ACTIVITY: Once you reach the line containing "The starting binder, a" in the data below, restate each line word for word up to and including the one containing "Here is the".

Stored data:
- - -

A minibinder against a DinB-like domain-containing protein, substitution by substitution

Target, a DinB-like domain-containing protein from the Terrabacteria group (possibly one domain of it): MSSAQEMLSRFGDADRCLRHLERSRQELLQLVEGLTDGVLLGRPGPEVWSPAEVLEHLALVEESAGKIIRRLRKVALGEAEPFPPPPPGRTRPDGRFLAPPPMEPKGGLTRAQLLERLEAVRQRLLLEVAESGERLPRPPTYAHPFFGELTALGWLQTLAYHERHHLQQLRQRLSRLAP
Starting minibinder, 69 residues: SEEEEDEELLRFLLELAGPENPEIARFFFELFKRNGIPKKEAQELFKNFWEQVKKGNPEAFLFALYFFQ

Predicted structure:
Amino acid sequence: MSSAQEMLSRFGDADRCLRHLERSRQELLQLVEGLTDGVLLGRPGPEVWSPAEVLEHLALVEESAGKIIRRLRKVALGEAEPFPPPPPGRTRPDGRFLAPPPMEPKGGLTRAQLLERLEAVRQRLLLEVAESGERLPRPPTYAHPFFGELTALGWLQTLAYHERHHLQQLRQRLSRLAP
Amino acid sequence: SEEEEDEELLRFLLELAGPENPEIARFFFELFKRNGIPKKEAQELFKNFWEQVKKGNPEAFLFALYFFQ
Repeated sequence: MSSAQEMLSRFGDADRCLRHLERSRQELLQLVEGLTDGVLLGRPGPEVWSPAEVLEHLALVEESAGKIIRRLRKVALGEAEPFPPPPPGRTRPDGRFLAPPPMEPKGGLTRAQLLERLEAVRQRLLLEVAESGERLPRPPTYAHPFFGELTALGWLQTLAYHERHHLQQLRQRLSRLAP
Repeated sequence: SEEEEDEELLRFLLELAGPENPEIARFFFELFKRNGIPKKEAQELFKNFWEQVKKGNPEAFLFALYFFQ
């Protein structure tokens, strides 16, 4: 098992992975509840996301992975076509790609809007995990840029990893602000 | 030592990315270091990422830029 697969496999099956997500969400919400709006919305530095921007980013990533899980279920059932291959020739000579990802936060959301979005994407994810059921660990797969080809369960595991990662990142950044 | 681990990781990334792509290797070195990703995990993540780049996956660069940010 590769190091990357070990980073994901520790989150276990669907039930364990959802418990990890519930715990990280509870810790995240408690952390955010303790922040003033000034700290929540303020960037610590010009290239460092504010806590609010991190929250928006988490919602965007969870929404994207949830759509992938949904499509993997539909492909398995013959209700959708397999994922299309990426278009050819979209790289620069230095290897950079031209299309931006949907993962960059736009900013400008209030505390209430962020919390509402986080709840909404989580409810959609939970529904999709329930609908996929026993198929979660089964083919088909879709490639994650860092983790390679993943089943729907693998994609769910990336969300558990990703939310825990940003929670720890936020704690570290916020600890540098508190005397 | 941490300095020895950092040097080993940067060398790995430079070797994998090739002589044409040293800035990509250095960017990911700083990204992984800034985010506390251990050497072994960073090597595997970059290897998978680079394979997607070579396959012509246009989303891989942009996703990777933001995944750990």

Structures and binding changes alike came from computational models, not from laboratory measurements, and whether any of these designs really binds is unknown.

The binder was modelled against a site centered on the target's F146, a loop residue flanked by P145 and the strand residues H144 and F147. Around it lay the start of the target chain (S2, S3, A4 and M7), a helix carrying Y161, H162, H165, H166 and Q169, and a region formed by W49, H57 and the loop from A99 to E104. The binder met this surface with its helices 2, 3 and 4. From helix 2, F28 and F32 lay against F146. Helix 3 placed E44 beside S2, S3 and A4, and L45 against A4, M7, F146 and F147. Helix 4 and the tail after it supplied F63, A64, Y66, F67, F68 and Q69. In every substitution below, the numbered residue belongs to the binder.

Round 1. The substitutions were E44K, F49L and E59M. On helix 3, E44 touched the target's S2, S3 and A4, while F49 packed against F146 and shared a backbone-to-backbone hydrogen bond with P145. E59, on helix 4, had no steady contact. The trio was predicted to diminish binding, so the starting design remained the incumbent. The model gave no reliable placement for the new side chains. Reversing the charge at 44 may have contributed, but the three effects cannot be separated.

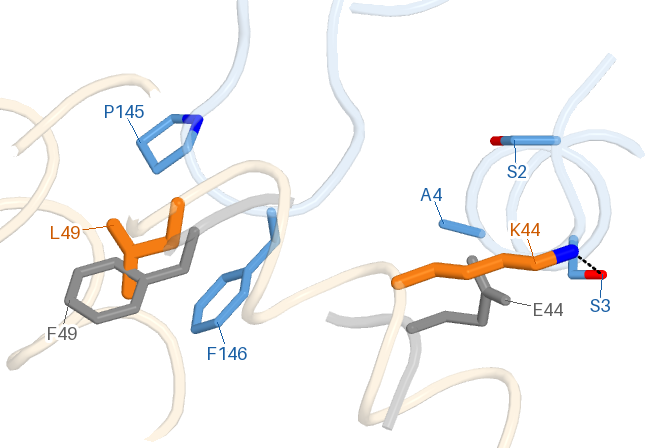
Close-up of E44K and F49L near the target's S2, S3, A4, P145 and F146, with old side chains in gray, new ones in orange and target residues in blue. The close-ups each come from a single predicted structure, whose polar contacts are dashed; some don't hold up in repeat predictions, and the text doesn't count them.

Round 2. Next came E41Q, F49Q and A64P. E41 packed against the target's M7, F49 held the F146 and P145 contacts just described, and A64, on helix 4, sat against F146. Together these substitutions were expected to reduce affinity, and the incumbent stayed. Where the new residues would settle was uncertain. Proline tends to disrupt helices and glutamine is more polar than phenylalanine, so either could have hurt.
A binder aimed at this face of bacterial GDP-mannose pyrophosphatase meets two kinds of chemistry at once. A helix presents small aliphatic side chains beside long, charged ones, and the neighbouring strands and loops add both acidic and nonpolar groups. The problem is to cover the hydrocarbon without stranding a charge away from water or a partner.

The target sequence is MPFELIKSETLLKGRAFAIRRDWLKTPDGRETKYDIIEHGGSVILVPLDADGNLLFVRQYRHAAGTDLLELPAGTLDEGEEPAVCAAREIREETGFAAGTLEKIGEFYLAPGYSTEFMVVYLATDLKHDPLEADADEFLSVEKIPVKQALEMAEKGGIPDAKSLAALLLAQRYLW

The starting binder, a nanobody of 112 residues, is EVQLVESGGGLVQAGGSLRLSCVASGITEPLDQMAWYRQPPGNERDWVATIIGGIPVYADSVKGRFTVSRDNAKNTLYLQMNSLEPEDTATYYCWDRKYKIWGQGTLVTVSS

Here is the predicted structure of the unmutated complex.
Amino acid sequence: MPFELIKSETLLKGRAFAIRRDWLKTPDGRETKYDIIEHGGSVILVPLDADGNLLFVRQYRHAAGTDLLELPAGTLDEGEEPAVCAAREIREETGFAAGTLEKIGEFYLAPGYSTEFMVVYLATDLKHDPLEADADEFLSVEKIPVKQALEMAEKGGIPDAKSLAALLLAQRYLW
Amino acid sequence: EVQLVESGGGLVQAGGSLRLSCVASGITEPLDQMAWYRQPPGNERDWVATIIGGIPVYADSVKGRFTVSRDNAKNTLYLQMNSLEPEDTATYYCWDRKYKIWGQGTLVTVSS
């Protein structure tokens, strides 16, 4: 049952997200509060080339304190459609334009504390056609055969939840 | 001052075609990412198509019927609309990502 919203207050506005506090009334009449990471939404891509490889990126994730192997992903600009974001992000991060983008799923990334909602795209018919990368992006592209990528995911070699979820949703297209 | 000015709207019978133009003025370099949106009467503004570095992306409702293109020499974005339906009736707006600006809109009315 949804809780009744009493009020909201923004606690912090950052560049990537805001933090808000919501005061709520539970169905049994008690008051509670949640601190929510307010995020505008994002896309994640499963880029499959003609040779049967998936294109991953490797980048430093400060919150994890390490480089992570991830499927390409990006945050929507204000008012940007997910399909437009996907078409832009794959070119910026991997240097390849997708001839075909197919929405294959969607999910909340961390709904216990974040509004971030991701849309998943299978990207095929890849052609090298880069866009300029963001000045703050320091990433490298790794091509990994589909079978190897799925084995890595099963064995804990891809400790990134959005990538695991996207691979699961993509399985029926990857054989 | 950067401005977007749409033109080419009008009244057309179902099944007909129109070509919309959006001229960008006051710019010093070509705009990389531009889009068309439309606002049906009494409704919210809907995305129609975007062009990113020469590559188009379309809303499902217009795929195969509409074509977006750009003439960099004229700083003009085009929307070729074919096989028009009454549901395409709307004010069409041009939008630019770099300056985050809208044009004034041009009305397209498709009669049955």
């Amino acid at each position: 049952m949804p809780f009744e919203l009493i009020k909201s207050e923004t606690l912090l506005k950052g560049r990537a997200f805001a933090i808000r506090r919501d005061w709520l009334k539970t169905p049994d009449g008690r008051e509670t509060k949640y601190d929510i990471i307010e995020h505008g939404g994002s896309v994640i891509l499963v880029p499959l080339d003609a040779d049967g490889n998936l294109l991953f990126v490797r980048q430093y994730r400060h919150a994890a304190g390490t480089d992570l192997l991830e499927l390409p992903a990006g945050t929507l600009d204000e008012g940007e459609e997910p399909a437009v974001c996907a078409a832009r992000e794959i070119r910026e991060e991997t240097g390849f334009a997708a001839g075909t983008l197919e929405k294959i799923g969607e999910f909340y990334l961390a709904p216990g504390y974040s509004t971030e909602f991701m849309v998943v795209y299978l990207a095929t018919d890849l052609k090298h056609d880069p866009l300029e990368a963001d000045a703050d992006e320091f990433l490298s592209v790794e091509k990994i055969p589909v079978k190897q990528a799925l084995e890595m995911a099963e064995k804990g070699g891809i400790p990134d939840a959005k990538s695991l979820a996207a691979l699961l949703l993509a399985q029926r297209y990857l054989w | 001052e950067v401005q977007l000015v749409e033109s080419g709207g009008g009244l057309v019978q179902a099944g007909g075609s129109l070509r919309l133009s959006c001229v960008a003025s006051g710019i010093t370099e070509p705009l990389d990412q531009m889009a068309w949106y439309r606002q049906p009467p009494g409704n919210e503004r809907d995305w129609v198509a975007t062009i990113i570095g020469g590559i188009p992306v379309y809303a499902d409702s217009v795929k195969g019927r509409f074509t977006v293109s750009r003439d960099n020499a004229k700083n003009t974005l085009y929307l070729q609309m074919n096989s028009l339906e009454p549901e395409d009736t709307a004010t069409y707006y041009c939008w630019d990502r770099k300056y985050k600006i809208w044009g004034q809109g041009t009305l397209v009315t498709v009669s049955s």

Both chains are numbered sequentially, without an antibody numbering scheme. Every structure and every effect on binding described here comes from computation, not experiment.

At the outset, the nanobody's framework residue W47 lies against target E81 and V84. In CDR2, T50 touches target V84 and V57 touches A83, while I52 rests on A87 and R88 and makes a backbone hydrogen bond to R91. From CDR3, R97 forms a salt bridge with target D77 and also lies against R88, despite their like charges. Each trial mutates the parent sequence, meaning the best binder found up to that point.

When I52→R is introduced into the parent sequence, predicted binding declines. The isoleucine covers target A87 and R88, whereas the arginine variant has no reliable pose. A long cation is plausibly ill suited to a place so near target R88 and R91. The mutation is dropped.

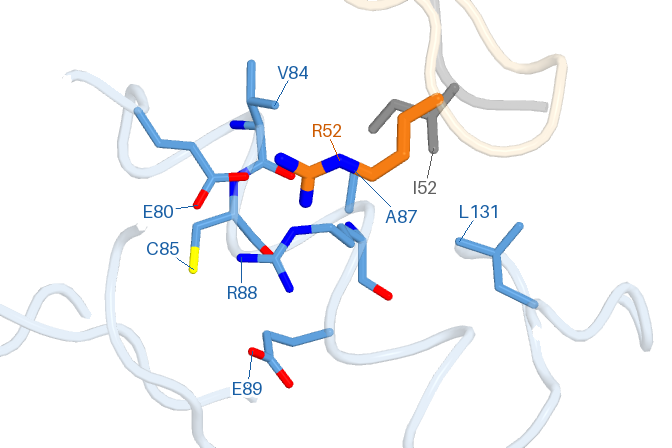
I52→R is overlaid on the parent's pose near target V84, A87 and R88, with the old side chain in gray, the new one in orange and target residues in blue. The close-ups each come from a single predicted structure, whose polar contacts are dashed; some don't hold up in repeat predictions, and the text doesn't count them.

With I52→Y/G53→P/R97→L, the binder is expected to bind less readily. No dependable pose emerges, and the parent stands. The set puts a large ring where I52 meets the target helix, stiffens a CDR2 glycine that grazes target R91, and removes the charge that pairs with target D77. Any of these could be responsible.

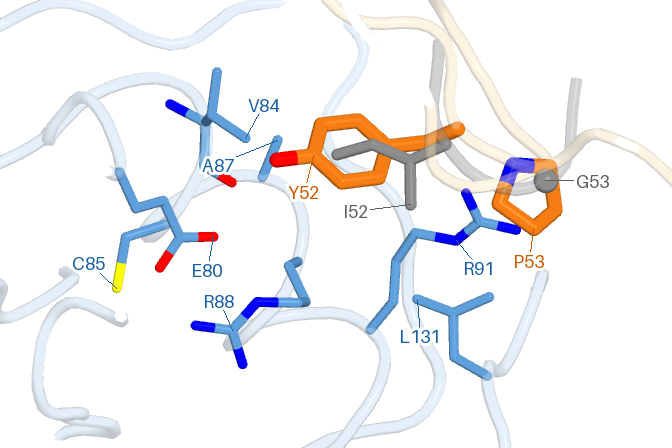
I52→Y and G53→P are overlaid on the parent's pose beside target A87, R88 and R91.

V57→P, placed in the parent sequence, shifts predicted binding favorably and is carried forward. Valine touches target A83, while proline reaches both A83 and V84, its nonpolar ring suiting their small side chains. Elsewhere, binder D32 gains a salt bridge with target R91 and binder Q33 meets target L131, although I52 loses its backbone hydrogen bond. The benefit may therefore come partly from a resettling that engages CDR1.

- - -

RESULT BELOW:
The starting binder, a nanobody of 112 residues, is EVQLVESGGGLVQAGGSLRLSCVASGITEPLDQMAWYRQPPGNERDWVATIIGGIPVYADSVKGRFTVSRDNAKNTLYLQMNSLEPEDTATYYCWDRKYKIWGQGTLVTVSS

Here is the predicted structure of the unmutated complex.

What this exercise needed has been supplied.